WHAT IS REQUIRED: Copy out each line below in which the string "glutamate" appears.

START GIVEN INFORMATION

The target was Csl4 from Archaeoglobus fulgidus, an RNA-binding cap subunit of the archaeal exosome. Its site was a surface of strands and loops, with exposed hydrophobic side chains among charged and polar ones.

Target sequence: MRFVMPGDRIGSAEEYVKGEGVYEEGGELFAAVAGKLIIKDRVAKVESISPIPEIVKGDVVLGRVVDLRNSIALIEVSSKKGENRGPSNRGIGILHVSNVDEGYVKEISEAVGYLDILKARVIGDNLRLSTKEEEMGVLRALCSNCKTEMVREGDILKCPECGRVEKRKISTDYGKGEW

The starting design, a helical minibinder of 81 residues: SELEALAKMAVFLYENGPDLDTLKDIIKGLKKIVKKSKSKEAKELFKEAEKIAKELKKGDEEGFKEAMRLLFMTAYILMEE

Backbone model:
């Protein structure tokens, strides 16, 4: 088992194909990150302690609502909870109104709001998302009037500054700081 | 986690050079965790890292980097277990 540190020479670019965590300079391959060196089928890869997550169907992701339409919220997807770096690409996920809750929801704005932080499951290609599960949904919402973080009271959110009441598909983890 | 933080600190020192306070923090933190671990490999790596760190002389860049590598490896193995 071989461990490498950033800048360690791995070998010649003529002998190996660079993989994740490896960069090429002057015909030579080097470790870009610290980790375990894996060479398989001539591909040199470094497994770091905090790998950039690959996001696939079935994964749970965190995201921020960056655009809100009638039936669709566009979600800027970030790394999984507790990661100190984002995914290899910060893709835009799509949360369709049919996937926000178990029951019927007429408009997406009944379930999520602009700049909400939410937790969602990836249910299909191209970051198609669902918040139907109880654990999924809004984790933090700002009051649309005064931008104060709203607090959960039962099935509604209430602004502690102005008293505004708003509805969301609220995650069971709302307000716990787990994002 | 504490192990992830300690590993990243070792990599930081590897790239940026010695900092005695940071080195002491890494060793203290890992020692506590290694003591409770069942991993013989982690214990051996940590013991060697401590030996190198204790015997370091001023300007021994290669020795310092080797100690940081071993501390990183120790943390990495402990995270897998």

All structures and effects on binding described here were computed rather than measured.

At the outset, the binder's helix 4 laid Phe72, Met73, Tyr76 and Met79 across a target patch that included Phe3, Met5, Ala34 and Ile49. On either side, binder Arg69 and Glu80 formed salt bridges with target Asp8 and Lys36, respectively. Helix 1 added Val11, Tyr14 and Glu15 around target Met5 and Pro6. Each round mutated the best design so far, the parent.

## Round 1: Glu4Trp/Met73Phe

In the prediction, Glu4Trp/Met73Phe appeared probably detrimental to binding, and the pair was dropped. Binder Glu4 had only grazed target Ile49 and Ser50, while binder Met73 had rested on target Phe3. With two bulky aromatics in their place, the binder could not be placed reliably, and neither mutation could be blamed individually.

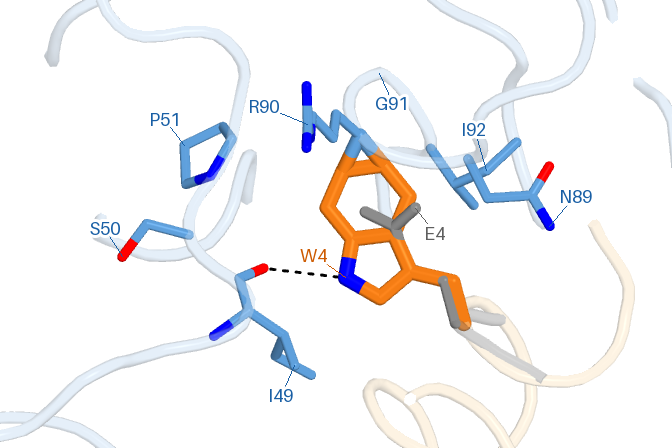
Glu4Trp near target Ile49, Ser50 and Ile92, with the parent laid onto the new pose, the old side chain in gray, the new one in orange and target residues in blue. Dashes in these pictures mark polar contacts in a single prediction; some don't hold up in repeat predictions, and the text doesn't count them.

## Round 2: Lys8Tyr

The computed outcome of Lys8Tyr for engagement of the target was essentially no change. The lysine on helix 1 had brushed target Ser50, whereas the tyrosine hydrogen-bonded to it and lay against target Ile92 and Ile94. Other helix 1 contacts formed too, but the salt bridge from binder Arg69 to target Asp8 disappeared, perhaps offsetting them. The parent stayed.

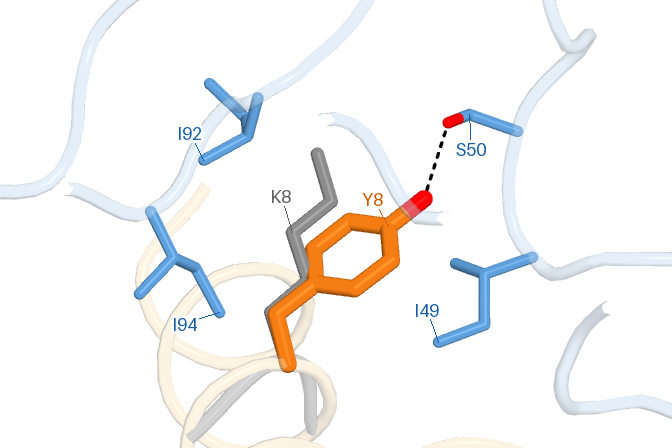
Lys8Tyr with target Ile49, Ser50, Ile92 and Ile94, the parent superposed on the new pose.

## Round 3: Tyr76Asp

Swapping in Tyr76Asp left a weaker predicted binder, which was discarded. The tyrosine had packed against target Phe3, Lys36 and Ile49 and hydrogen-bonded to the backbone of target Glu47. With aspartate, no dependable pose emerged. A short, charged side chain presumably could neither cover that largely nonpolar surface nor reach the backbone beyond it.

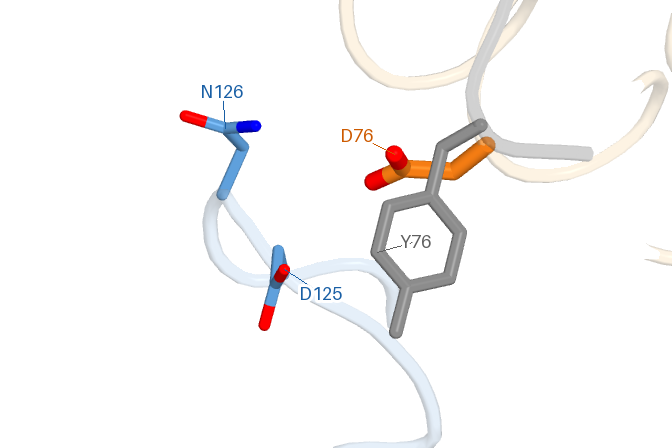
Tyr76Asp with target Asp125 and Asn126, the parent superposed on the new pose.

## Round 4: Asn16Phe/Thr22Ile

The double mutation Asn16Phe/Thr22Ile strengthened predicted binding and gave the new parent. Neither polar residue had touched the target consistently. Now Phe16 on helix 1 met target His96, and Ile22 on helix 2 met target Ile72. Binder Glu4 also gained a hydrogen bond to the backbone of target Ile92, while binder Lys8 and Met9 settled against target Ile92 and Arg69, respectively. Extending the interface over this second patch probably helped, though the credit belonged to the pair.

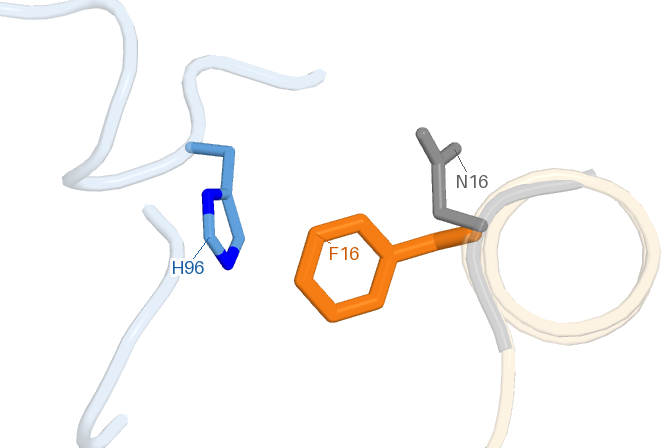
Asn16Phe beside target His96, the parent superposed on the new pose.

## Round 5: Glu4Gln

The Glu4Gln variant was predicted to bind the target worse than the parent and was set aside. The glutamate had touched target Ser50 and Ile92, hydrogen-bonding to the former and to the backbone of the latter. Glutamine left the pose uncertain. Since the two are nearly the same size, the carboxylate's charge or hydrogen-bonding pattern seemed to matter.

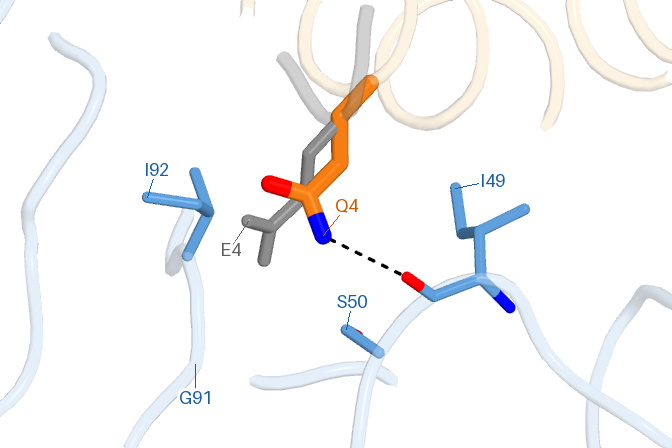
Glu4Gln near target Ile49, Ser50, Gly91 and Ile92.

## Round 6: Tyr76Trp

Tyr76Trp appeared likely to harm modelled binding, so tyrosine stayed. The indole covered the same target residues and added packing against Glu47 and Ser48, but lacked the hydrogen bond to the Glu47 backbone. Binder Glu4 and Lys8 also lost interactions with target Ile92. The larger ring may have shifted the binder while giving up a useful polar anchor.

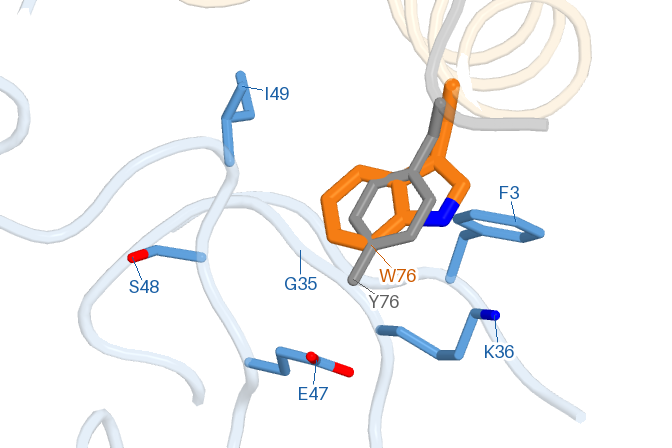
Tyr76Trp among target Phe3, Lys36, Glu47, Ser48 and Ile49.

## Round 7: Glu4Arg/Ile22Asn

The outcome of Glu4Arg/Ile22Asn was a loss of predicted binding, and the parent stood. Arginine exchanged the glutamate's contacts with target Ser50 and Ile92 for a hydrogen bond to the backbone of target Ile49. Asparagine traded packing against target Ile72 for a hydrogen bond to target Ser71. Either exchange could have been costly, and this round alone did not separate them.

END GIVEN INFORMATION

ANSWER AREA:
The Glu4Gln variant was predicted to bind the target worse than the parent and was set aside. The glutamate had touched target Ser50 and Ile92, hydrogen-bonding to the former and to the backbone of the latter. Glutamine left the pose uncertain. Since the two are nearly the same size, the carboxylate's charge or hydrogen-bonding pattern seemed to matter.
The outcome of Glu4Arg/Ile22Asn was a loss of predicted binding, and the parent stood. Arginine exchanged the glutamate's contacts with target Ser50 and Ile92 for a hydrogen bond to the backbone of target Ile49. Asparagine traded packing against target Ile72 for a hydrogen bond to target Ser71. Either exchange could have been costly, and this round alone did not separate them.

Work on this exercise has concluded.